Inocentes
El tipo tenía un historial policivo de más de tres páginas. Cuando lo arrestaban en sus fechorías gritaba que era inocente. Otro sujeto fue sorprendido robando en una casa y le dieron varios tiros. En la fiscalía dijo que “podía conseguir testigos” de que iba caminando por la calle cuando lo tirotearon (claro que no le hicieron caso. Había siete testigos de su robo). Aquel, con mucha seriedad, decía que lo arrestaban porque era pobre y negro. Que algunos policías se la tenían “velada” por disgustos personales. No se refería a los objetos hurtados que le encontraron en sus bolsillos. Durante cinco años trabajé como oficial mayor en un juzgado penal en los años sesenta. A excepción de asesinatos, atendía todo tipo de delitos. Fueron centenares de sujetos que conocí y nunca encontré uno que aceptara que era culpable de violar la ley.

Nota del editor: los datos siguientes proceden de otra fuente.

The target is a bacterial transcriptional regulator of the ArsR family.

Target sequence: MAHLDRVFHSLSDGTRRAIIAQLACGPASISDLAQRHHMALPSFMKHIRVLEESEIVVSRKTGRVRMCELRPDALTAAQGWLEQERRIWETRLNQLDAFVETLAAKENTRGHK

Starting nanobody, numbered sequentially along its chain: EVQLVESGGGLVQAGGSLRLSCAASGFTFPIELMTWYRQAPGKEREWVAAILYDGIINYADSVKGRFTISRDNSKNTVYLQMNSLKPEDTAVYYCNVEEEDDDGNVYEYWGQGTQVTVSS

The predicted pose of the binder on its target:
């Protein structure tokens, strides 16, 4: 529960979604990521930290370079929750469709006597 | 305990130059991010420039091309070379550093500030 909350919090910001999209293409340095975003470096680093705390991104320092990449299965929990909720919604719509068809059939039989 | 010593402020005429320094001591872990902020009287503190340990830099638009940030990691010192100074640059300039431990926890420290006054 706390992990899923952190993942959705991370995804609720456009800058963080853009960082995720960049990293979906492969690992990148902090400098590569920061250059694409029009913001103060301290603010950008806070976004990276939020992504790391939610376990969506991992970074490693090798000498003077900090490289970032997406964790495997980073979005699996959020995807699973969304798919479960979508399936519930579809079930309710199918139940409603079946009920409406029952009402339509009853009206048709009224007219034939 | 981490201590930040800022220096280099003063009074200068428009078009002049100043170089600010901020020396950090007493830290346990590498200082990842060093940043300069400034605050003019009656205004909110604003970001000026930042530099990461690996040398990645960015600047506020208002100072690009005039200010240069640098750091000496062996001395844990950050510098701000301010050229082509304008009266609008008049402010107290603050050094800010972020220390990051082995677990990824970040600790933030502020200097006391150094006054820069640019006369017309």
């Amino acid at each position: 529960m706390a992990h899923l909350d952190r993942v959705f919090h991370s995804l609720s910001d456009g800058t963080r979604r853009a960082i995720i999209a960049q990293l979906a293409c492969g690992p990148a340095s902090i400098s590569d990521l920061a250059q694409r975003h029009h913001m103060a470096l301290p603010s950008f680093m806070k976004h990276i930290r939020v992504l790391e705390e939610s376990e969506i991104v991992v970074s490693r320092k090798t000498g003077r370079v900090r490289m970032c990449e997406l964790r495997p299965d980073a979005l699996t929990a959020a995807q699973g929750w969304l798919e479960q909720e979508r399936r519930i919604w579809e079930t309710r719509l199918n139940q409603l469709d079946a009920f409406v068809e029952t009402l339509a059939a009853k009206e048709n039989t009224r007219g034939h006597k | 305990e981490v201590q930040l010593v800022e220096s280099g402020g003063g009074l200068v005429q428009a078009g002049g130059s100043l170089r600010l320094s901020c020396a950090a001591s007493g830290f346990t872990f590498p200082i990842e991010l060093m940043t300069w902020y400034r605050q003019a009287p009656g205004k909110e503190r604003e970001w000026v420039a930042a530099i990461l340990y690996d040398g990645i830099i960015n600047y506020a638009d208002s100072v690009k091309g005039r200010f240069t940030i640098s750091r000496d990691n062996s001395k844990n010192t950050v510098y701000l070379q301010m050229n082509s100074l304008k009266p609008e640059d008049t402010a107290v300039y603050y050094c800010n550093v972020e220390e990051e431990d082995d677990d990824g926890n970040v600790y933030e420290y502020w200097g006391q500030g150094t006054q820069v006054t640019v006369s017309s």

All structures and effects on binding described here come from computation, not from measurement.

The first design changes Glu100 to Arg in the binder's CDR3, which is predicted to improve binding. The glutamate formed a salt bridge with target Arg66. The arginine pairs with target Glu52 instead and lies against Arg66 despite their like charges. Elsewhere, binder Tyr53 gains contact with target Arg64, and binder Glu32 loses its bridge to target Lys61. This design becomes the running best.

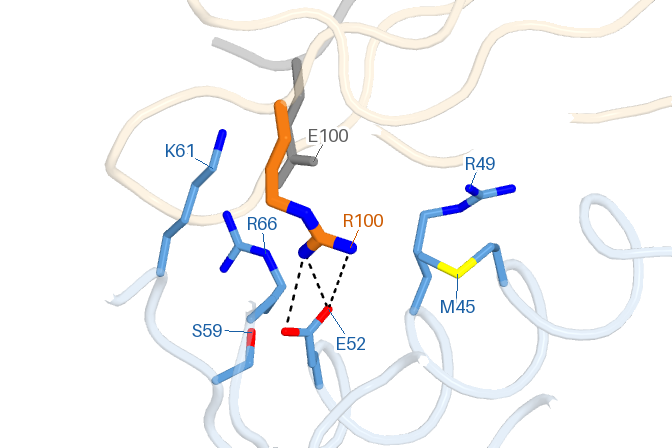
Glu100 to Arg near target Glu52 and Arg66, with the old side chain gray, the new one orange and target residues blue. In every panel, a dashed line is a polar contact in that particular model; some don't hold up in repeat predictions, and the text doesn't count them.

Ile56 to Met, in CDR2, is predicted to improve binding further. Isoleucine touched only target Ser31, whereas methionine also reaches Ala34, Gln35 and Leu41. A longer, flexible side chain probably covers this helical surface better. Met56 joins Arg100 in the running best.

Un viejo estuvo cerca de esta confesión, pero sostuvo que cometía actos libidinosos contra niñas porque sufría un trastorno mental. De nada valía que la persona fuera detenida “con las manos en la masa”. Siempre inventaban una excusa, algunas de ellas daban risa… Esa experiencia vivencial me ha servido toda mi vida como periodista y sociólogo. A veces me sorprendía lo que me decían en confianza los detenidos. Siempre atendía de la mejor manera personal y legal a los que ahora llaman “privados de libertad”. Varios de ellos me lo agradecieron después, cuando los encontraba por las calles de la capital. Recuerdo que varios me confesaron que “la pasaban mejor” en la cárcel que en sus casas. Presos no tenían problemas para conseguir “los tres golpes” diarios de comida. Tampoco responsabilidad de llevar plata a la familia.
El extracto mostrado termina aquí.